Quando o professor de Educação Física observa que um aluno apresenta febre, tosse seca, congestão nasal, coriza e olhos lacrimejantes, a possibilidade desse aluno estar gripado é muito grande. Pensando na saúde do aluno e na dos demais, é recomendado
- A)evitar o contato direto com os colegas, incentivar o aluno a tomar bastante líquido e a não realizar atividades físicas até se recuperar ou ser liberado por um médico.
Correta, pois orienta evitar contágio, hidratar o aluno e suspender atividades físicas até a recuperação ou liberação médica.

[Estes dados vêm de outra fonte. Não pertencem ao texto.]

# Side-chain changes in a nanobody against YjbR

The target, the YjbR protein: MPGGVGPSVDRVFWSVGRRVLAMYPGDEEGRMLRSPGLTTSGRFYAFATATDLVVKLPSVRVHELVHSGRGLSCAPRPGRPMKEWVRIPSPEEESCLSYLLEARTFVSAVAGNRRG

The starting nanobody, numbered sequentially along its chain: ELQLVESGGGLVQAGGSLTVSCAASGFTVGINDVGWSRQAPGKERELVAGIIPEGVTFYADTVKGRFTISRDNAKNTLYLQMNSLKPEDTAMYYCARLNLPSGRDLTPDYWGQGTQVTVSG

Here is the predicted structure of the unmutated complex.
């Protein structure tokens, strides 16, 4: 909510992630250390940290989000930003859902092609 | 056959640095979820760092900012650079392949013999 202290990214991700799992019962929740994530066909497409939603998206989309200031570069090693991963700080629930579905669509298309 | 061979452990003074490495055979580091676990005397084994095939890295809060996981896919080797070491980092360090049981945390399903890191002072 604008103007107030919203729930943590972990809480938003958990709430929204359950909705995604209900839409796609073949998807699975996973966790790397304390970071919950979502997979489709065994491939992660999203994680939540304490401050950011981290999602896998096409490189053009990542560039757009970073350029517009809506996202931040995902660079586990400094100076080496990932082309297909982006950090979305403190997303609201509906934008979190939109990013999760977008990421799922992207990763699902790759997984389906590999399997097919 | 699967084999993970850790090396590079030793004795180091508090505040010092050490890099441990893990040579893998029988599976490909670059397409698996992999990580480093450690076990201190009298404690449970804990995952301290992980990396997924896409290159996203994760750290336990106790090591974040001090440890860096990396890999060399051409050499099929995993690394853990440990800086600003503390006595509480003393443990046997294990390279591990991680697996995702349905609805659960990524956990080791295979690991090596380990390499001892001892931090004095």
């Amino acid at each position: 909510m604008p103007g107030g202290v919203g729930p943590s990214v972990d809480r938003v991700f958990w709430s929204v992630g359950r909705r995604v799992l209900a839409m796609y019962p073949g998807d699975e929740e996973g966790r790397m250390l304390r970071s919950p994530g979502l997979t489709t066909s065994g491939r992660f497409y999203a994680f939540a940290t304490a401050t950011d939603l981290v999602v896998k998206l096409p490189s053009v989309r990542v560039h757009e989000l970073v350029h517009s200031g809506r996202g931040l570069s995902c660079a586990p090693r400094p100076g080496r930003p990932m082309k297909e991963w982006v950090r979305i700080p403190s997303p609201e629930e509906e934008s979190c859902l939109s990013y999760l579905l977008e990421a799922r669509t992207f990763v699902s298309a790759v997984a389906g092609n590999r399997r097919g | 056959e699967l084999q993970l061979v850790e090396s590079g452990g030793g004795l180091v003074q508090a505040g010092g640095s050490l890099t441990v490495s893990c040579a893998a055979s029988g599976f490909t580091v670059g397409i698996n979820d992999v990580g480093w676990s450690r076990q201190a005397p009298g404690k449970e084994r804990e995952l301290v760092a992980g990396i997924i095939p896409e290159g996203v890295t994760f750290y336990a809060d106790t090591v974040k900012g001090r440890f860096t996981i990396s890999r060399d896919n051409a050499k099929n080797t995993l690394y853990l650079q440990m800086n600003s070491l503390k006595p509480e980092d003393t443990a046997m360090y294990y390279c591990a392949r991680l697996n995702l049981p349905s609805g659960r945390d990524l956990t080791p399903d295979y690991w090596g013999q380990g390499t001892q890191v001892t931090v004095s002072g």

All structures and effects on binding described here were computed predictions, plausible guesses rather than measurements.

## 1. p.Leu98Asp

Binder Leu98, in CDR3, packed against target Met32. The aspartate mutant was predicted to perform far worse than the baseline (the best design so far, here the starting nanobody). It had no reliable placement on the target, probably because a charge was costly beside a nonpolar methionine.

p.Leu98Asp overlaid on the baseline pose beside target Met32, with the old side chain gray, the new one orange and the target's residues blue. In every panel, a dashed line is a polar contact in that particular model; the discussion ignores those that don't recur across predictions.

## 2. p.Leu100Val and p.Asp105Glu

- B)incentivar o aluno a tomar bastante líquido e a não realizar atividades físicas até se recuperar, sem necessidade de evitar o contato direto com os colegas.
Errada, porque manter contato com os colegas aumenta o risco de transmissão da doença.
- C)estimular o aluno a realizar atividades físicas intensas e vigorosas, pois elas ajudam o pulmão a expectorar.
Errada, pois atividade intensa com sintomas gripais pode agravar o quadro e não é conduta segura.
- D)estimular o aluno a realizar atividades físicas intensas e vigorosas seguidas por um banho bem quente.
Errada, porque esforço vigoroso e banho quente não tratam a situação e ainda podem piorar o estado do aluno.
- E)orientar que o aluno volte para casa, tome um banho bem quente, deite-se e se agasalhe com cobertores.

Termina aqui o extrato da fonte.